> _Try it_:
Beginning with the line where "## Step 8: VH V54A + VL L92F" appears, retype every remaining line of the data below, both the first and last included.

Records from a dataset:
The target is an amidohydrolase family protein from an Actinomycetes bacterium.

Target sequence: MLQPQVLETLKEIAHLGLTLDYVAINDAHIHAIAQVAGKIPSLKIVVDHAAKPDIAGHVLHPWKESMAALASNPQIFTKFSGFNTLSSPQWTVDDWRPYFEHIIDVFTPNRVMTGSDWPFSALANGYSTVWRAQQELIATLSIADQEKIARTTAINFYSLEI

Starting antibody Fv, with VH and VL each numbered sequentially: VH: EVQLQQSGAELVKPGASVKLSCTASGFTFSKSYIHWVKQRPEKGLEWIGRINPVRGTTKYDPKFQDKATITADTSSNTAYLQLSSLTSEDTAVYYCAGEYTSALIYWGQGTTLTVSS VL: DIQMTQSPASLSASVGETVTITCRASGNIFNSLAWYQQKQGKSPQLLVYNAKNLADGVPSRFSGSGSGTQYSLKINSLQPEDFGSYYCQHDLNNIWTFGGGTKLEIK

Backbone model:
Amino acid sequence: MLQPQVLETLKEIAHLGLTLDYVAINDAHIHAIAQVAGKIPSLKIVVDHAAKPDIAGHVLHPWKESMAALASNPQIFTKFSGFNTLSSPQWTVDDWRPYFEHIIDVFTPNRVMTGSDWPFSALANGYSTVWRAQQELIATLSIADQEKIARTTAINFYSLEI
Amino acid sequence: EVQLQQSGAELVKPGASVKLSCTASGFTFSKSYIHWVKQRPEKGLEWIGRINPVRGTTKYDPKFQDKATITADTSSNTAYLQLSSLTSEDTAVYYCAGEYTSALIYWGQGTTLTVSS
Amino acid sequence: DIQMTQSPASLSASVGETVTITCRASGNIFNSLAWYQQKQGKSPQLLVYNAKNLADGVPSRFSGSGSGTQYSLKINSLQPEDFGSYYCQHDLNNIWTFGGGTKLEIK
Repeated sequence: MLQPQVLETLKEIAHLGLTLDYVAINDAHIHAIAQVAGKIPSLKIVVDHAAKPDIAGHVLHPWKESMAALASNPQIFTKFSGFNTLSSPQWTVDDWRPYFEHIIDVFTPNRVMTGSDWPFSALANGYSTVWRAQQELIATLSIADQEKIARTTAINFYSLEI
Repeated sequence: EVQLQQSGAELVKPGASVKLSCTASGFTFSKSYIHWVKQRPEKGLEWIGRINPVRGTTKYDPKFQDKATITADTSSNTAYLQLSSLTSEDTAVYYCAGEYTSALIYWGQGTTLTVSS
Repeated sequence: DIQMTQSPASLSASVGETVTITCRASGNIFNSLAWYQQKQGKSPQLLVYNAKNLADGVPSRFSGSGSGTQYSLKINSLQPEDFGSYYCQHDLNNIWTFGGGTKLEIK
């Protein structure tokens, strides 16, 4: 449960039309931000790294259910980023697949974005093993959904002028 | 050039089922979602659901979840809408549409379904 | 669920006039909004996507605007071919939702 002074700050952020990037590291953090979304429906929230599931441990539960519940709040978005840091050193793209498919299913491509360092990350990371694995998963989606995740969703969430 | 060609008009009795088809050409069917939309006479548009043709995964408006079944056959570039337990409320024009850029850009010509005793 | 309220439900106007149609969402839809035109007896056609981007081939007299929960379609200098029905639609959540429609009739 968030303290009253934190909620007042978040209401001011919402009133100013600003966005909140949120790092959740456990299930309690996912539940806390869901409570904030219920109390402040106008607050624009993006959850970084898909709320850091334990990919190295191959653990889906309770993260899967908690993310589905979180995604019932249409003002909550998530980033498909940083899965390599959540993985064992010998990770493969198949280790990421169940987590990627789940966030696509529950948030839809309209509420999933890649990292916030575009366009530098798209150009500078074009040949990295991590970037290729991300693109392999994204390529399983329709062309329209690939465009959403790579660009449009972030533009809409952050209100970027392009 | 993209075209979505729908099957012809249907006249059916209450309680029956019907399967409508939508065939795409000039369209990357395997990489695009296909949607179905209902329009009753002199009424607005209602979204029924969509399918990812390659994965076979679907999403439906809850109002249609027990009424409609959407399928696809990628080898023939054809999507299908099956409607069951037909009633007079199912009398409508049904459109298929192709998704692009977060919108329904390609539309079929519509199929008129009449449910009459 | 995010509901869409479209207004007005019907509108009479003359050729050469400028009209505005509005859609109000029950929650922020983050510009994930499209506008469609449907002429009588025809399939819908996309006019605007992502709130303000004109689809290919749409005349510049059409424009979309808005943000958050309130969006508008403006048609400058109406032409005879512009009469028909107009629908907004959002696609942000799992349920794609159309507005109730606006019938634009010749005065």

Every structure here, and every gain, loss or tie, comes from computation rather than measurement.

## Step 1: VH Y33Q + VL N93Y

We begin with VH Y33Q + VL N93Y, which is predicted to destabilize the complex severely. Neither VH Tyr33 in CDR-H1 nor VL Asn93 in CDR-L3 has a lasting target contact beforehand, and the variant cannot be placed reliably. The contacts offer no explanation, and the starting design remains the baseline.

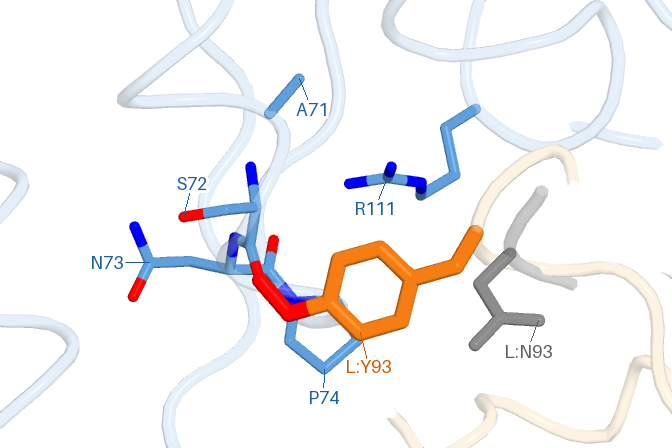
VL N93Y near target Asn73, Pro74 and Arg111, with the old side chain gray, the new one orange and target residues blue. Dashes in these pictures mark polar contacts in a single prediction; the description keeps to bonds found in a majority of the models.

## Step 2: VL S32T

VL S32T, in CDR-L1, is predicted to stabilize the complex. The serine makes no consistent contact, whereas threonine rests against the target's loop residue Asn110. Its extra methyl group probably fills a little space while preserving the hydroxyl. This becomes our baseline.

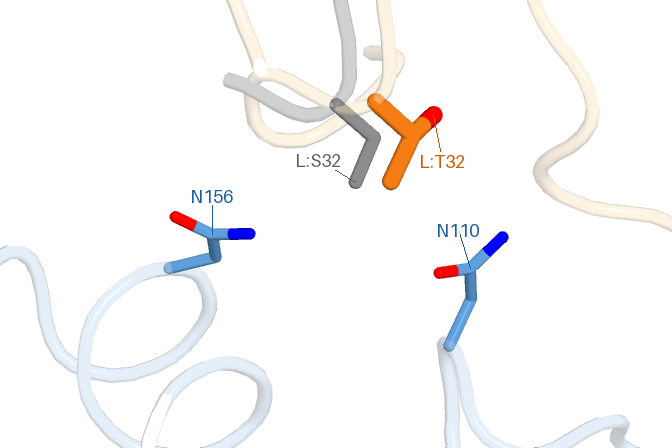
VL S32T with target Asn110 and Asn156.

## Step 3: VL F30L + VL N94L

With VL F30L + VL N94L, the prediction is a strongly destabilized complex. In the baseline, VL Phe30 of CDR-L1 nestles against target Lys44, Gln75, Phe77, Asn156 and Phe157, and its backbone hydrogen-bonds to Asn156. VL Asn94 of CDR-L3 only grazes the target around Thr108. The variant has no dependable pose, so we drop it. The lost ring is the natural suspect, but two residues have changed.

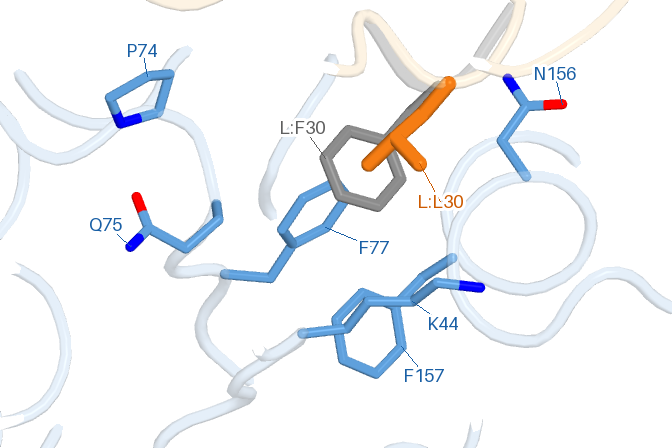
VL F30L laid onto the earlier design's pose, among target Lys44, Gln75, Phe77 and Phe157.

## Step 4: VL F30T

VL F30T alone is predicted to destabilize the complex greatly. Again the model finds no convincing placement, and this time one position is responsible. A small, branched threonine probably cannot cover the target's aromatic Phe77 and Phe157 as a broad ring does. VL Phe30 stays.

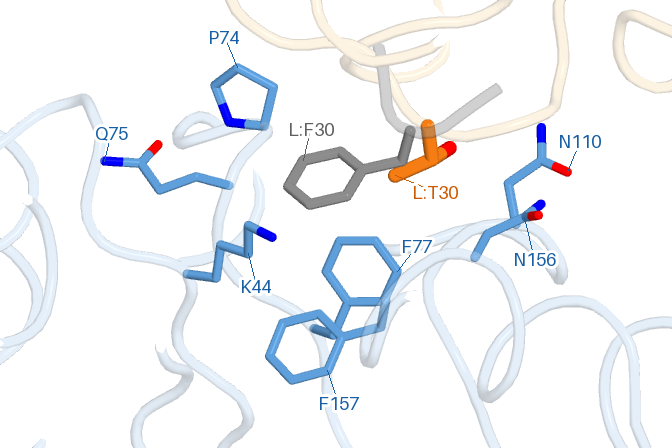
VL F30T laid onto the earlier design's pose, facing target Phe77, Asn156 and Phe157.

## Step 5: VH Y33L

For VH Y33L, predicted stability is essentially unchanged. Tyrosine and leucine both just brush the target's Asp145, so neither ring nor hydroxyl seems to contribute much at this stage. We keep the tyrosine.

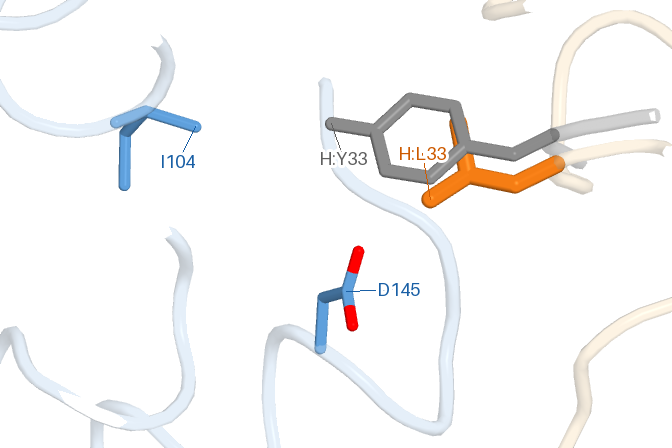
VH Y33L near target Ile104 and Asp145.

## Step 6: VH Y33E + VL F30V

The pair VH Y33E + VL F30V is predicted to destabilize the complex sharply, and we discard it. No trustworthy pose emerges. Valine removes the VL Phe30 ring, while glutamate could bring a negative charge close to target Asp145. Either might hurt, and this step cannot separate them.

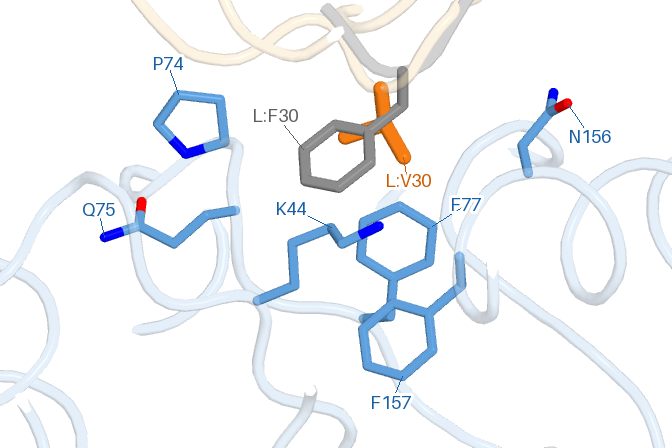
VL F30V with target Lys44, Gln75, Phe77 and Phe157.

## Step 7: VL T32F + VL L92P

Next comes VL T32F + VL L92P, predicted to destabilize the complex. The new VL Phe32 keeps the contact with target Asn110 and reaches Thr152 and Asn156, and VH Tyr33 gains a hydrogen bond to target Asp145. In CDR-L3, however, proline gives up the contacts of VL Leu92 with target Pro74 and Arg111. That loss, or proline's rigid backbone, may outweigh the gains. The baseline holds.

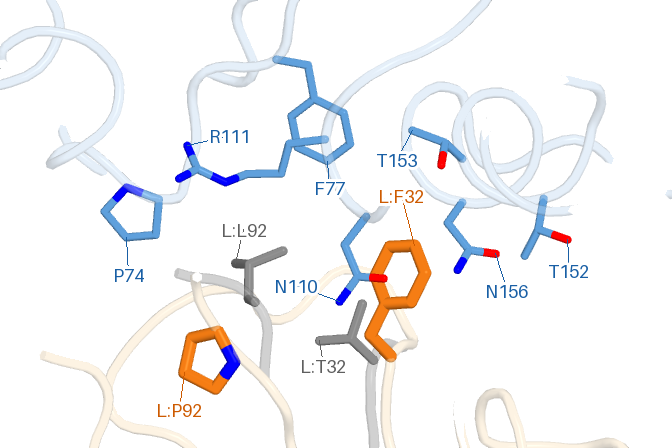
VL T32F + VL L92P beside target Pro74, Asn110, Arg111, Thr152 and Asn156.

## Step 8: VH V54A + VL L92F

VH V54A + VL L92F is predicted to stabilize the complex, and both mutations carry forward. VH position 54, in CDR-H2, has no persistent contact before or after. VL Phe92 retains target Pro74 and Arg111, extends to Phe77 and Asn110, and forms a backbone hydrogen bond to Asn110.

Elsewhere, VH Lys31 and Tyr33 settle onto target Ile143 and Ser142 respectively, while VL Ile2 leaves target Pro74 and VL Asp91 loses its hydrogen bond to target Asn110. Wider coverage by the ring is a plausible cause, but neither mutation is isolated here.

> _Task result_:
## Step 8: VH V54A + VL L92F

VH V54A + VL L92F is predicted to stabilize the complex, and both mutations carry forward. VH position 54, in CDR-H2, has no persistent contact before or after. VL Phe92 retains target Pro74 and Arg111, extends to Phe77 and Asn110, and forms a backbone hydrogen bond to Asn110.

Elsewhere, VH Lys31 and Tyr33 settle onto target Ile143 and Ser142 respectively, while VL Ile2 leaves target Pro74 and VL Asp91 loses its hydrogen bond to target Asn110. Wider coverage by the ring is a plausible cause, but neither mutation is isolated here.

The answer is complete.